Mortgage Foreclosure Defenses Using New Tenant Protection Laws
Tenants of single family homes had been facing sudden eviction when the homes they rented were sold to a mortgage lender at a foreclosure sale. After the foreclosure sale the mortgage lender evicted the tenants even though the tenants' lease payments were current. To better protect tenants victimized by foreclosures against their landlords Congress passed a law which required the non-occupant purchasers at foreclosure sales (such as banks) to honor existing leases on the foreclosed property provided that the lease was bona fide and the tenants were not in default. Some "foreclosure defense" companies are using this new law to delay foreclosure law suits. These homeowners are creating bogus lease arrangements to prevent the lenders takeover of property and gain negotiating leverage for the homeowner.

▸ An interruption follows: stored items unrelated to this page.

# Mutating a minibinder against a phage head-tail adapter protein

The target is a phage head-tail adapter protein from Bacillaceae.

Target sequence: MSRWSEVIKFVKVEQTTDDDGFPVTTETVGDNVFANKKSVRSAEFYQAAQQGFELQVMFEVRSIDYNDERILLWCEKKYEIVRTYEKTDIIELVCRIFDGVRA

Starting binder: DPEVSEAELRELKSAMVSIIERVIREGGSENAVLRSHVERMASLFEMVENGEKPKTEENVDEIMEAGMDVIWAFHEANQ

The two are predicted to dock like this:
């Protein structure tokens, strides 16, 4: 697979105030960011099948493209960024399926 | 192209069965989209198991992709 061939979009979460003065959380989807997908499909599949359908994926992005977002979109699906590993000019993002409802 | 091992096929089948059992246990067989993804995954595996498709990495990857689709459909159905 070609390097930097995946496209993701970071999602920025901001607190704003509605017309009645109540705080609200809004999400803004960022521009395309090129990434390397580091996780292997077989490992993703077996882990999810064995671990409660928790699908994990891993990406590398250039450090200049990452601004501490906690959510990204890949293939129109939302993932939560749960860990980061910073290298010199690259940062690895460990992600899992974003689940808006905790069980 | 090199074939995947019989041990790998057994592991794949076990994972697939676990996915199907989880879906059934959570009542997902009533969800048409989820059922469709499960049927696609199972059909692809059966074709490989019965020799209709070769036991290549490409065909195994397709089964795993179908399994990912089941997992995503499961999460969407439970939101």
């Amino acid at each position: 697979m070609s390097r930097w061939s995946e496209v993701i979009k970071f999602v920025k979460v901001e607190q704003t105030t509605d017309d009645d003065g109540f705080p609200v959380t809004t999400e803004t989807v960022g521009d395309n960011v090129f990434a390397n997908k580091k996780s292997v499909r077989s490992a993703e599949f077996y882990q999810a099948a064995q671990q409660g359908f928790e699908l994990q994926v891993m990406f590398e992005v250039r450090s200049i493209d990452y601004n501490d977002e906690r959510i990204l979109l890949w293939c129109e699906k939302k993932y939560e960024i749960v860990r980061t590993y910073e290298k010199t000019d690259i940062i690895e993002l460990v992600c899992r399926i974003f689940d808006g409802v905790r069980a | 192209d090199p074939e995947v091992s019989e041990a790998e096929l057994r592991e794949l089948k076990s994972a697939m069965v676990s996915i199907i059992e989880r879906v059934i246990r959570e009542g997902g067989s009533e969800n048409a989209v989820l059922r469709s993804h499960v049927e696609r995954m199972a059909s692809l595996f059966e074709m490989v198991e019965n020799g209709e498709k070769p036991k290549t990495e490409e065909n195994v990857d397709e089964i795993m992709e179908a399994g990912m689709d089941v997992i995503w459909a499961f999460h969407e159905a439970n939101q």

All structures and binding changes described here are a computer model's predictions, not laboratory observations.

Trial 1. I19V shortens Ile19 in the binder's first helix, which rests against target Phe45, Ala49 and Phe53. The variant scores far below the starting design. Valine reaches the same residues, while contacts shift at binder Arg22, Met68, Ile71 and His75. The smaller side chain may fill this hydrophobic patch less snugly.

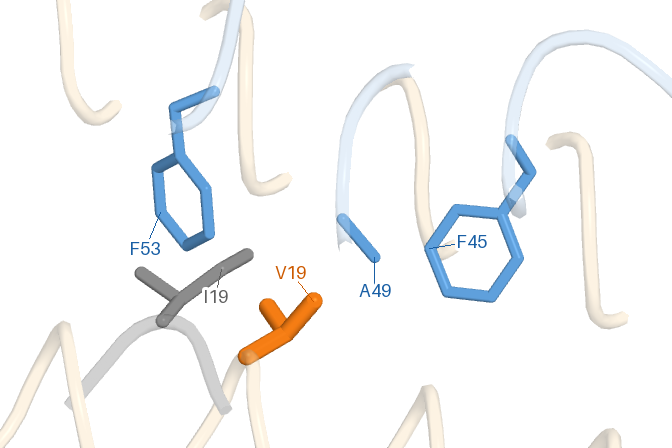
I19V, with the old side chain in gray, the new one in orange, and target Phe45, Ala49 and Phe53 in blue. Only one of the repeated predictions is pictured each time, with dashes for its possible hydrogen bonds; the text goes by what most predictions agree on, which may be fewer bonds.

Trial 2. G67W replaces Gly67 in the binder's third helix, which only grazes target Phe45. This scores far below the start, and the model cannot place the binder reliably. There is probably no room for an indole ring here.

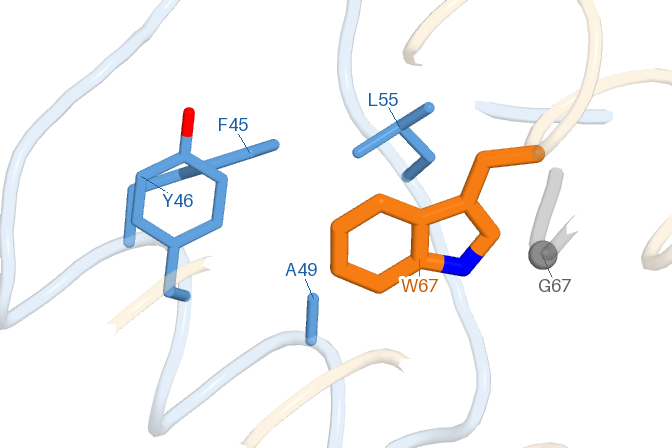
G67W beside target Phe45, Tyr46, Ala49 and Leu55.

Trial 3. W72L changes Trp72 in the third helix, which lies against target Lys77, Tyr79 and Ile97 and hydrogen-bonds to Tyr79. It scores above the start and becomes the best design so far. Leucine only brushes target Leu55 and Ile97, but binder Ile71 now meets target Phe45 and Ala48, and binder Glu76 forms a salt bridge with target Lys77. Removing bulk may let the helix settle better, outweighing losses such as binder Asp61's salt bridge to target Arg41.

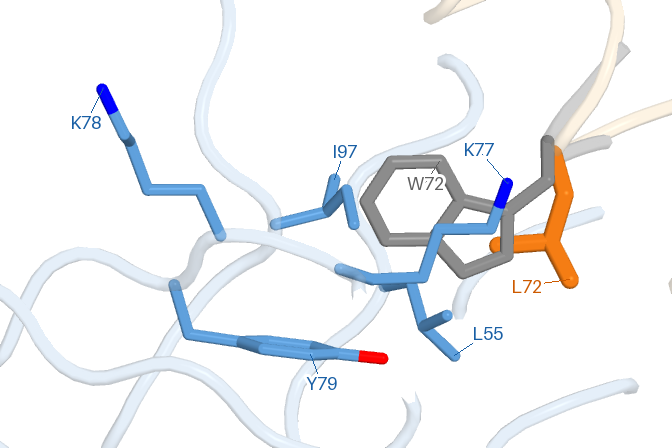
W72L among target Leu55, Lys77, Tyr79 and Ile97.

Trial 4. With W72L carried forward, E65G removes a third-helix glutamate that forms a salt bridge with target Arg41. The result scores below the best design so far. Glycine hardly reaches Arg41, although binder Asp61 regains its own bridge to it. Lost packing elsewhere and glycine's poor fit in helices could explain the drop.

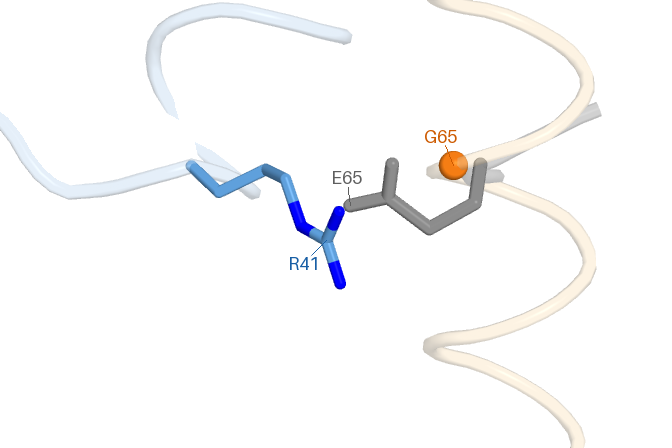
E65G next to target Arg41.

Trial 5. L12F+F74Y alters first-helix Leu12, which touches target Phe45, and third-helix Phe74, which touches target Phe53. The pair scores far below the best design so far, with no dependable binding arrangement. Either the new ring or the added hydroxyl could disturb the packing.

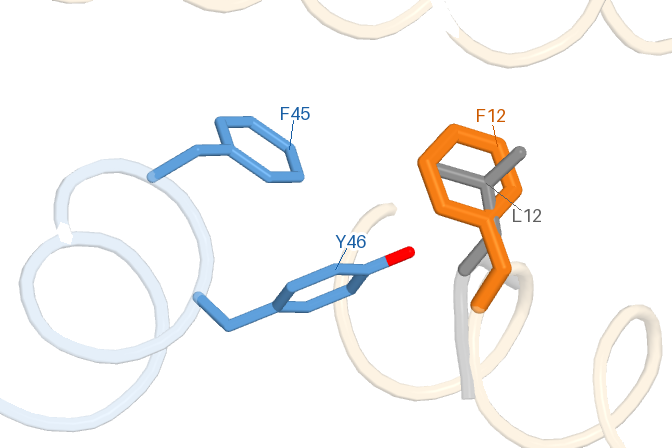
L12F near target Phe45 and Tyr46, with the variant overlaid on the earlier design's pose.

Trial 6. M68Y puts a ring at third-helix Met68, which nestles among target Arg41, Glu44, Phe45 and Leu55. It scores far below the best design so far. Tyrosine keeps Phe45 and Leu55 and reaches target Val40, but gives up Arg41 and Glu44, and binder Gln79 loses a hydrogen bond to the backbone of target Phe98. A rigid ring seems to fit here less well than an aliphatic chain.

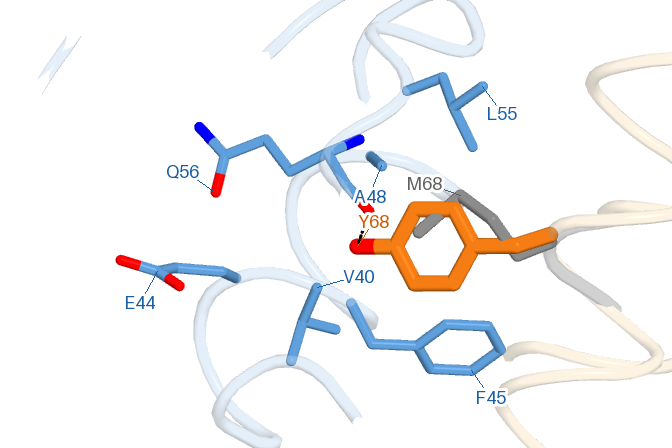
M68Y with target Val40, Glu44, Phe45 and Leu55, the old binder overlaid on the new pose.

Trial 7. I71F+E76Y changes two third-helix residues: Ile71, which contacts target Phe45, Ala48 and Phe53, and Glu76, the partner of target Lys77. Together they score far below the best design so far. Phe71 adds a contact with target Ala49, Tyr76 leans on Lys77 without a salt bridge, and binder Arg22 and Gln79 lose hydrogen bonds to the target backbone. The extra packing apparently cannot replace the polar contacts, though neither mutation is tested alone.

Here's how a typical defense scheme could work- I am omitting some details and issues for sake of the example. Assume Joe Homeowner has ceased making mortgage payments and the bank is threatening foreclosure. Joe creates a revocable trust which he calls "the Save My Home Trust" ; Joe is the sole beneficiary of the trust, and Joe names a friend or business associate as trustee. Joe sells his home to the trust for nominal consideration over the mortgage balance. The trust leases the property to Joe for a below-market rent for a five year term- a sale and leaseback arrangement. When the bank sues for foreclosure the trust asserts typical foreclosure defenses, and Joe intervenes as the tenant arguing that the bank must honor his five year lease. Obviously, a court will eventually rule that the lease is not bona fide and is not a valid defense. However, the additional defense frustrates the bank's foreclosure suit and gives Joe more power to either live in his house for free or negotiate a favorable settlement.
I have never defended a homeowner in a foreclosure suit. However, based on conversations with asset protection clients I have learned that mortgage defense attorneys and non-lawyer companies are using varieties of this lease defense which was designed to protect bona fide tenants in foreclosed properties .
posted by Jonathan Alper, asset protection and bankruptcy attorney, Orlando, Florida
Hmmm. This strikes me as the kind of tactic that will backfire, badly, in the long run. It's no better than some of the tricks we see out of the foreclosure plaintiff's bar.
I have a hard time imagining how a borrower's attorney can, in good faith, maintain such a defense before the court, when it's pretty clear that these leases would not be valid protection under the new law.
Wouldn't it be helpful to at least cite the law Congress passed? Perhaps a link, too.